It feels surreal that five years ago today, I lay in a hospital bed receiving donor cells from my brother — cells that would take root in my body and begin to heal me. Five years since undergoing a stem cell transplant to eliminate blood cancer from my body.
And yet, today I sit in a hospital chair again receiving an infusion to help my suppressed immune system fight off illness.
Time feels like it both flies and drags — like I’ve come so far, and yet I’m still tethered to where I began. It feels like I’m healed and also still fighting for health.
At the five-year mark, I thought I would have Mary Oliver-ed my life — figured out how to live my “one wild and precious life.” It seems like after a life-altering illness, you’re supposed to come away changed, enlightened, transformed. Or maybe that’s just what I hoped.
I remember, in the middle of the hardest part of being sick, worrying about all the ways it might change me. But what terrified me more was the thought that it wouldn’t change me. I was constantly thinking about how I would reinvent myself and my life.
It feels like I’m supposed to be a better version of who I was before I got sick. I am supposed to find a way to channel all the challenge into something beautiful, sacred, and maybe even productive. I’m supposed to notice every bit of beauty, be present always, savor every moment with my kids (read: never lose my temper or snap), chase passion because life is short, and find profound meaning in everything. I should be more and better than before.
I know this is a ridiculous pressure I’m putting on myself. And still, I do it. I think of people like Suleika Jaouad and Kate Bowler — people I admire deeply — who are in terrible battles and somehow find ways to create, connect, and turn their pain into something good.
Isn’t that our problem in so many parts of life? We think there is a way we should do something; a way we should feel. But we each can only live in our reality. Each encounter with cancer is different—its highs, lows, complications, and healing paths. And I’m realizing this is also true in the recovery phase. We carry different obligations, hopes, support systems, and limitations.
I wonder what it would look like if we could all let go of our “shoulds.” Not just those of us who face medical struggles, but all of us who worry about a specific script of how life should look.
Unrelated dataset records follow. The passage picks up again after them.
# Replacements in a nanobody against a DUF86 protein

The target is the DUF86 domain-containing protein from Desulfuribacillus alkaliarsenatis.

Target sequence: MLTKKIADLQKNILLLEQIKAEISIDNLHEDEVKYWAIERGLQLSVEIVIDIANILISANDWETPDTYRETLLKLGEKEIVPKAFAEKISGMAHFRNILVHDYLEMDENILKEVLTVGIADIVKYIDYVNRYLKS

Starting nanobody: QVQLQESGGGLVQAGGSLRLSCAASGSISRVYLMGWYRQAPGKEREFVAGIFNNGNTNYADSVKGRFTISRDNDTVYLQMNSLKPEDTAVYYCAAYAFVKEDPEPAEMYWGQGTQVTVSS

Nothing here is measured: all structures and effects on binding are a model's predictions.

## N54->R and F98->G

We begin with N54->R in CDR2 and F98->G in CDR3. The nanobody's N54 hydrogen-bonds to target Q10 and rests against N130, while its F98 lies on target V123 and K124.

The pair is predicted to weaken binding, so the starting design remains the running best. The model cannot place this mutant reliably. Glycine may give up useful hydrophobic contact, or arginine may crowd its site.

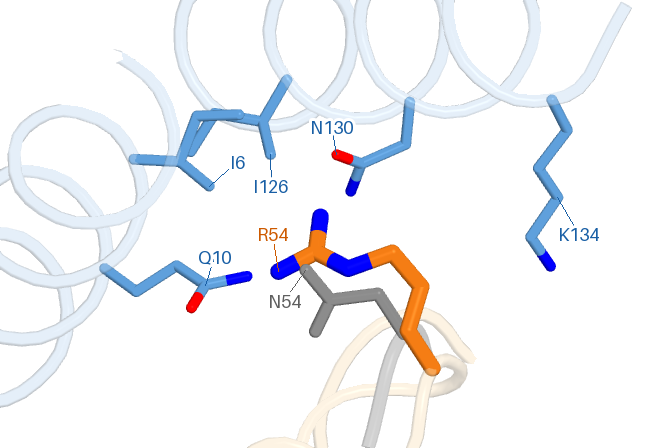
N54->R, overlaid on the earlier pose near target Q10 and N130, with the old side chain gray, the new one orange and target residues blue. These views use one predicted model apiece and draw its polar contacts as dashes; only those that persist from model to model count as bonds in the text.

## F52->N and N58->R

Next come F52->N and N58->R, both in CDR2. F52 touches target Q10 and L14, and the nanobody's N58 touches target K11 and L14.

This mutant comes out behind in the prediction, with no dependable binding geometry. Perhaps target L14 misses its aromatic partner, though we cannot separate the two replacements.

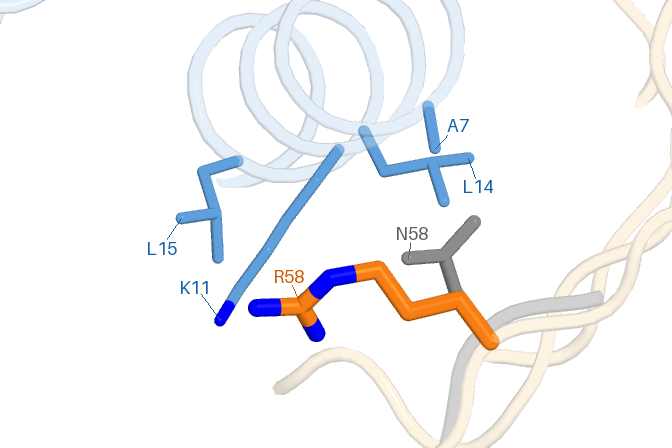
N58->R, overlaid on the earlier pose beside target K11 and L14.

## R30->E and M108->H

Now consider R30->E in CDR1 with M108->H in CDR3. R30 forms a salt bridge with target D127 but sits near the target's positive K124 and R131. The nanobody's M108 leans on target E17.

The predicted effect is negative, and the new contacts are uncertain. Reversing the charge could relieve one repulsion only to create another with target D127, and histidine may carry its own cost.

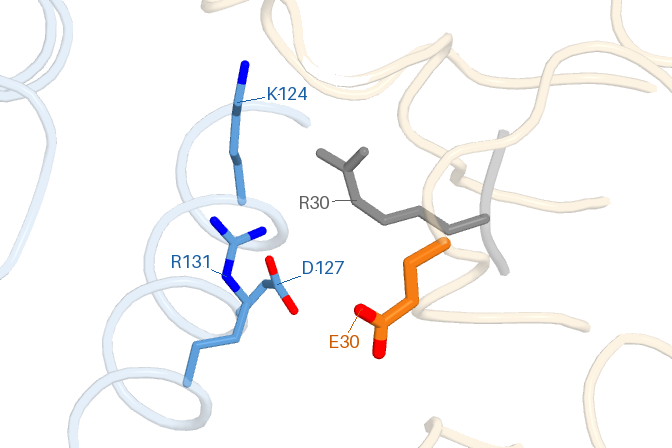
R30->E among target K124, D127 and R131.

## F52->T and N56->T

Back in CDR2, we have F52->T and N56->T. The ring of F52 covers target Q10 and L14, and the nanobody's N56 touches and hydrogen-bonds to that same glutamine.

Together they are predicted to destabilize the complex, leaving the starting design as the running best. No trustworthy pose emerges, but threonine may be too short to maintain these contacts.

What if we released “should” and instead lived in the reality of what is? What if we could look at our lives and name the pain, the suffering, the joy, and the beauty—without needing to wrap it in meaning or performance? What if we stopped trying to live the life we’re supposed to live, and started living the life that’s truly ours? Can we stop doing what we should and start chasing what brings us joy and connection?
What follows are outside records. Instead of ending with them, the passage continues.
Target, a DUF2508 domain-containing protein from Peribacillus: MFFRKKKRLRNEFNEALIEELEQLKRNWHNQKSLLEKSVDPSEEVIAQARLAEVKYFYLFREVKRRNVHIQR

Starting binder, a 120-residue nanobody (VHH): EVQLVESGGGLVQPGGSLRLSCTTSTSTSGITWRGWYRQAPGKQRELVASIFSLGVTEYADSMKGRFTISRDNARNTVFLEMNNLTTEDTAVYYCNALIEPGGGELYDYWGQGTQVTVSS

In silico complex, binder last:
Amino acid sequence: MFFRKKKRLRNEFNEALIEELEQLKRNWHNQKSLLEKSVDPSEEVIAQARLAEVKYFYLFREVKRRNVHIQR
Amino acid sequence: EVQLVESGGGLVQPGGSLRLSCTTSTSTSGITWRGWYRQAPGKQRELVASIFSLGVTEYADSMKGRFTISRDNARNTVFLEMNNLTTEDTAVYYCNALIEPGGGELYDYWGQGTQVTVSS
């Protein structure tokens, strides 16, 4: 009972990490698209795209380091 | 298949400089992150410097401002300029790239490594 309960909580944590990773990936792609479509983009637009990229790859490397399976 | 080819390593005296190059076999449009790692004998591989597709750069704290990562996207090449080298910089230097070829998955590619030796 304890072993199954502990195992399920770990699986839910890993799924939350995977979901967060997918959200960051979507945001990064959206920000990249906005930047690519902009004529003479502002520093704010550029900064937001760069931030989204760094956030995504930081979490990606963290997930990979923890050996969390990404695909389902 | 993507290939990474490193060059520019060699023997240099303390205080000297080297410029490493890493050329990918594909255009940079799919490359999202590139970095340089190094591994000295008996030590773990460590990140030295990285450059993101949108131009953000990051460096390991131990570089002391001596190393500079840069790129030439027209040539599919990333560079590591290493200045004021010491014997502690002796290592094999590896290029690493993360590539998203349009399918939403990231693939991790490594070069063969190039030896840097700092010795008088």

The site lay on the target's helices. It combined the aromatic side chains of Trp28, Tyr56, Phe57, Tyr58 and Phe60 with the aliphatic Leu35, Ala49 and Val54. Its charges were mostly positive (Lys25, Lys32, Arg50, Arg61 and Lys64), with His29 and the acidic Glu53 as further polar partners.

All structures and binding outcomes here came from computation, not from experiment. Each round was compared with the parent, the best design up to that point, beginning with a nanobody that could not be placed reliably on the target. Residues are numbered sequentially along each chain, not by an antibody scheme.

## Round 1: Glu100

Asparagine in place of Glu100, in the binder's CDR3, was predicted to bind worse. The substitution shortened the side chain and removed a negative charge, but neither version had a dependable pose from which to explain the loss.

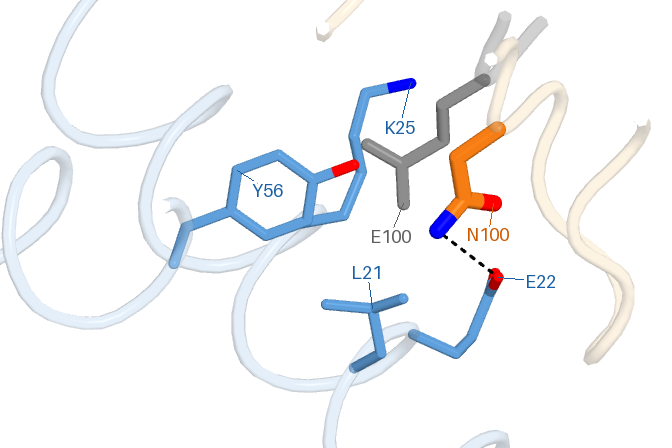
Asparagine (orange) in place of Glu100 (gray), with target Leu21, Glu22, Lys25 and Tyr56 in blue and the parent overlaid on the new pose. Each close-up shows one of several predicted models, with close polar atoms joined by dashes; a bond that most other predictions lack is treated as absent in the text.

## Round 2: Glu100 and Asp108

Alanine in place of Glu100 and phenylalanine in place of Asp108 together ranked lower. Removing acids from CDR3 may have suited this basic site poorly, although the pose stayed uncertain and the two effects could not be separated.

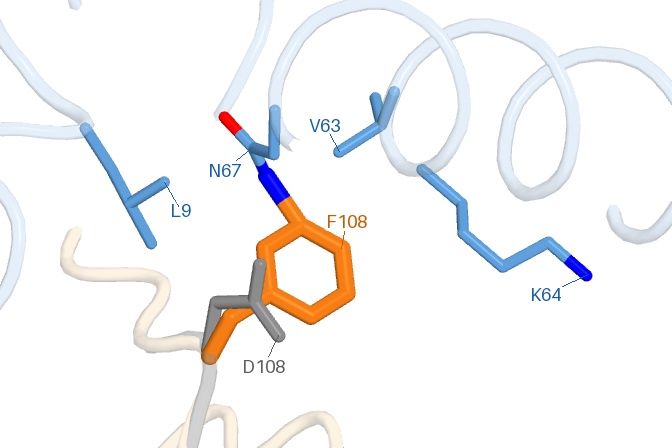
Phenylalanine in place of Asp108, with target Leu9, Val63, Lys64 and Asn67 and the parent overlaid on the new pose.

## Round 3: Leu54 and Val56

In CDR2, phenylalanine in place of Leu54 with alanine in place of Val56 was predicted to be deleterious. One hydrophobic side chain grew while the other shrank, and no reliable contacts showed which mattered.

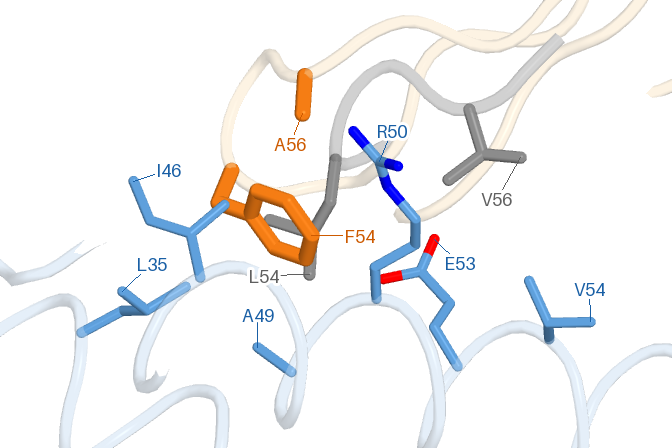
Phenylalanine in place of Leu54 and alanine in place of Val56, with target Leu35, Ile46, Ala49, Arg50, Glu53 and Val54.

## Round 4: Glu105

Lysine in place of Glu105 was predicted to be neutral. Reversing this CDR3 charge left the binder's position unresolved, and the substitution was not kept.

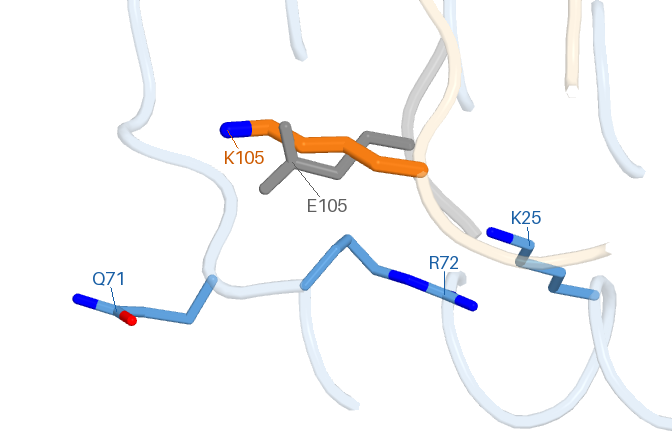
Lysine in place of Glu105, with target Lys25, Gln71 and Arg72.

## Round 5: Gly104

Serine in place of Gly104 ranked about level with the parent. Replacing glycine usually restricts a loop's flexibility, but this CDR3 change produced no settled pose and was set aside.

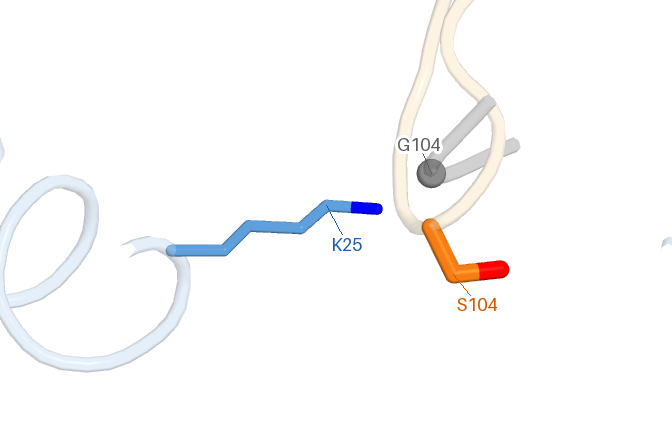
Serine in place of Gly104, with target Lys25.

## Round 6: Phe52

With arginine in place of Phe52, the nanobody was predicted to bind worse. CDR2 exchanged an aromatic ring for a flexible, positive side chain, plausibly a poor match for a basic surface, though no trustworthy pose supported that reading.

I think that’s what I’m working toward, five years post-transplant. Not some idealized, prescribed version of a cancer survivor’s life. Just my life. This life. Rooted in what is, not what I think should be.
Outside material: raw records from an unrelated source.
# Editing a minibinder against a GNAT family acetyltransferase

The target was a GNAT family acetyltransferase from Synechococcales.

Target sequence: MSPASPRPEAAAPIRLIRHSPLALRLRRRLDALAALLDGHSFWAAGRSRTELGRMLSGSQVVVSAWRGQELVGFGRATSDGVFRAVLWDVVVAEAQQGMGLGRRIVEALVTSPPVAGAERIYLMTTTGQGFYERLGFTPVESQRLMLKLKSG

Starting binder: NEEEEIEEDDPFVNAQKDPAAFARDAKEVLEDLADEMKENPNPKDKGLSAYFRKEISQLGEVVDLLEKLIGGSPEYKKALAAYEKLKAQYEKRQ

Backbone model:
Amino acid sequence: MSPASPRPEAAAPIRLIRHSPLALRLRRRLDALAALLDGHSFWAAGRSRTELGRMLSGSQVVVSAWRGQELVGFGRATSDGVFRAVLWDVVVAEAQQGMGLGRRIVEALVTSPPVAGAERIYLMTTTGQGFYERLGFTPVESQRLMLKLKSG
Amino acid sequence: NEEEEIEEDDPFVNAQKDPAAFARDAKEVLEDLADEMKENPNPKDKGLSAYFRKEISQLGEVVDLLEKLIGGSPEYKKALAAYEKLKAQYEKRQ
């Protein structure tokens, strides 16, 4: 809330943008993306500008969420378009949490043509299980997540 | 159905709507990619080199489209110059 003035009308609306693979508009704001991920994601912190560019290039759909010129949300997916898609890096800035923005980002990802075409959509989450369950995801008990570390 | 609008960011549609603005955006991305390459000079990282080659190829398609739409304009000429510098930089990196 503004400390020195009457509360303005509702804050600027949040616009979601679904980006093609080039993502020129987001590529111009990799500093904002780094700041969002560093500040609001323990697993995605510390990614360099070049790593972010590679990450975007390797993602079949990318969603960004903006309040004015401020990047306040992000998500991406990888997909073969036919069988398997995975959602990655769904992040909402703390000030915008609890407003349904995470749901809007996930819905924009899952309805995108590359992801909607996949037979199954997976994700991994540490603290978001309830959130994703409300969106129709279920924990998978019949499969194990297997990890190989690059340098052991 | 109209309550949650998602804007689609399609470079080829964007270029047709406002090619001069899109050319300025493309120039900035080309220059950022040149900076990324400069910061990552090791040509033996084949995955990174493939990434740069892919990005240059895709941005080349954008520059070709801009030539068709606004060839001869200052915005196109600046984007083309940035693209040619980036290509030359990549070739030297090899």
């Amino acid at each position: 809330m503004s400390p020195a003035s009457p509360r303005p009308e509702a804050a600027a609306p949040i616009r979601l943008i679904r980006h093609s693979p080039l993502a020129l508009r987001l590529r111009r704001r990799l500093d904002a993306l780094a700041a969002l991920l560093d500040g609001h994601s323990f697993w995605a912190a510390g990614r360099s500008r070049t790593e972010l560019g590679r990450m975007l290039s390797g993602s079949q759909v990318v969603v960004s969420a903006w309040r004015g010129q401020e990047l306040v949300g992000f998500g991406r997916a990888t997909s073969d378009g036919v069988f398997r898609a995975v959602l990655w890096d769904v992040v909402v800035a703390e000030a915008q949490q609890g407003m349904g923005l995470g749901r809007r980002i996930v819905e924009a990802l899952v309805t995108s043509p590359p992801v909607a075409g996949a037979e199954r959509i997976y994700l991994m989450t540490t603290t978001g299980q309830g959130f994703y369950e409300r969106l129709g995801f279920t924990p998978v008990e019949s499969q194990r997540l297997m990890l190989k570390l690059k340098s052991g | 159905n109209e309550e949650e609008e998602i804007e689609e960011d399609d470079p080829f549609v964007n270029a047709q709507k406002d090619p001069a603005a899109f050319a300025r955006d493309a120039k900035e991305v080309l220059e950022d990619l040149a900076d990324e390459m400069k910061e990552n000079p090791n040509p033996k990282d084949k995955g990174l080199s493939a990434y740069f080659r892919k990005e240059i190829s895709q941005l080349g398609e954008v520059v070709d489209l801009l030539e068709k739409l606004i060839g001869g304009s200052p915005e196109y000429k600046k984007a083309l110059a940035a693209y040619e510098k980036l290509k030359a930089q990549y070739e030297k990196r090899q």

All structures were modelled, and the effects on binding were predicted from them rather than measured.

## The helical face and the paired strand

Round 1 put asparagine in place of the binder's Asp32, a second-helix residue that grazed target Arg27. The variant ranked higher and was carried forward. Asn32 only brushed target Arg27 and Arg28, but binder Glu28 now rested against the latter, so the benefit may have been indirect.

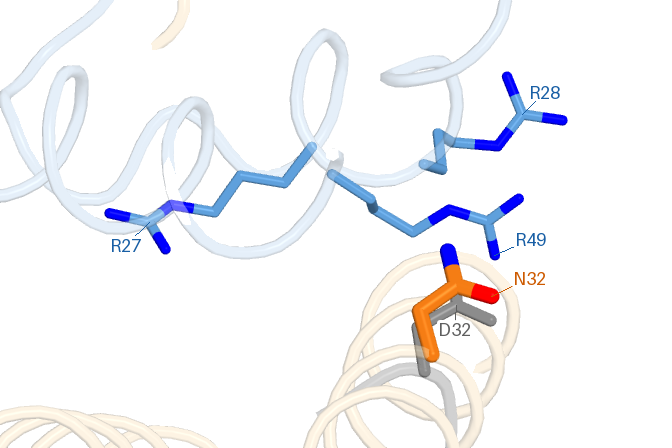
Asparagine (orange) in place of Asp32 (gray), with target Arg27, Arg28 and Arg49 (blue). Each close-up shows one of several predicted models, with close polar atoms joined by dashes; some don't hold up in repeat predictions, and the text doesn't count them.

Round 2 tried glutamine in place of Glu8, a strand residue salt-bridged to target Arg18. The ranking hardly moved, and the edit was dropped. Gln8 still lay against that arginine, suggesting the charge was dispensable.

I’m not where I thought I would be five years post transplant – physically or emotionally. I thought I would be finished with infusions and immune suppressants. I thought I’d be someone softer, wiser, transformed. This isn’t where I saw the five-year plan.
And yet, life is good.
It’s messy, loud, chaotic, and wild—and also gentle, kind, and real. It is quiet conversations with my daughter and arguments about screen time. It is laughter from my son and middle-of-the-night wake ups. It’s sitting in an infusion chair and lifting heavy weights at the gym. It’s deep friendships and aching for the ones I’ve lost. It’s heartbreak, anger, and tears—and also hope, hugs, love, and promise.
All of it swirls together into something whole. Something beautiful.
And I am so deeply thankful.
Cheers to five years!
xo,
m
You are my hero. You are surrounded by God’s love and support and He will lead through your life as it IS. Love you, brave woman.
I'm so grateful for your life and your words and your family. This is beautiful, Megan, as are you. Thank you for the reminder of the need to let go of should. You are so strong and magnificent. Praying for you.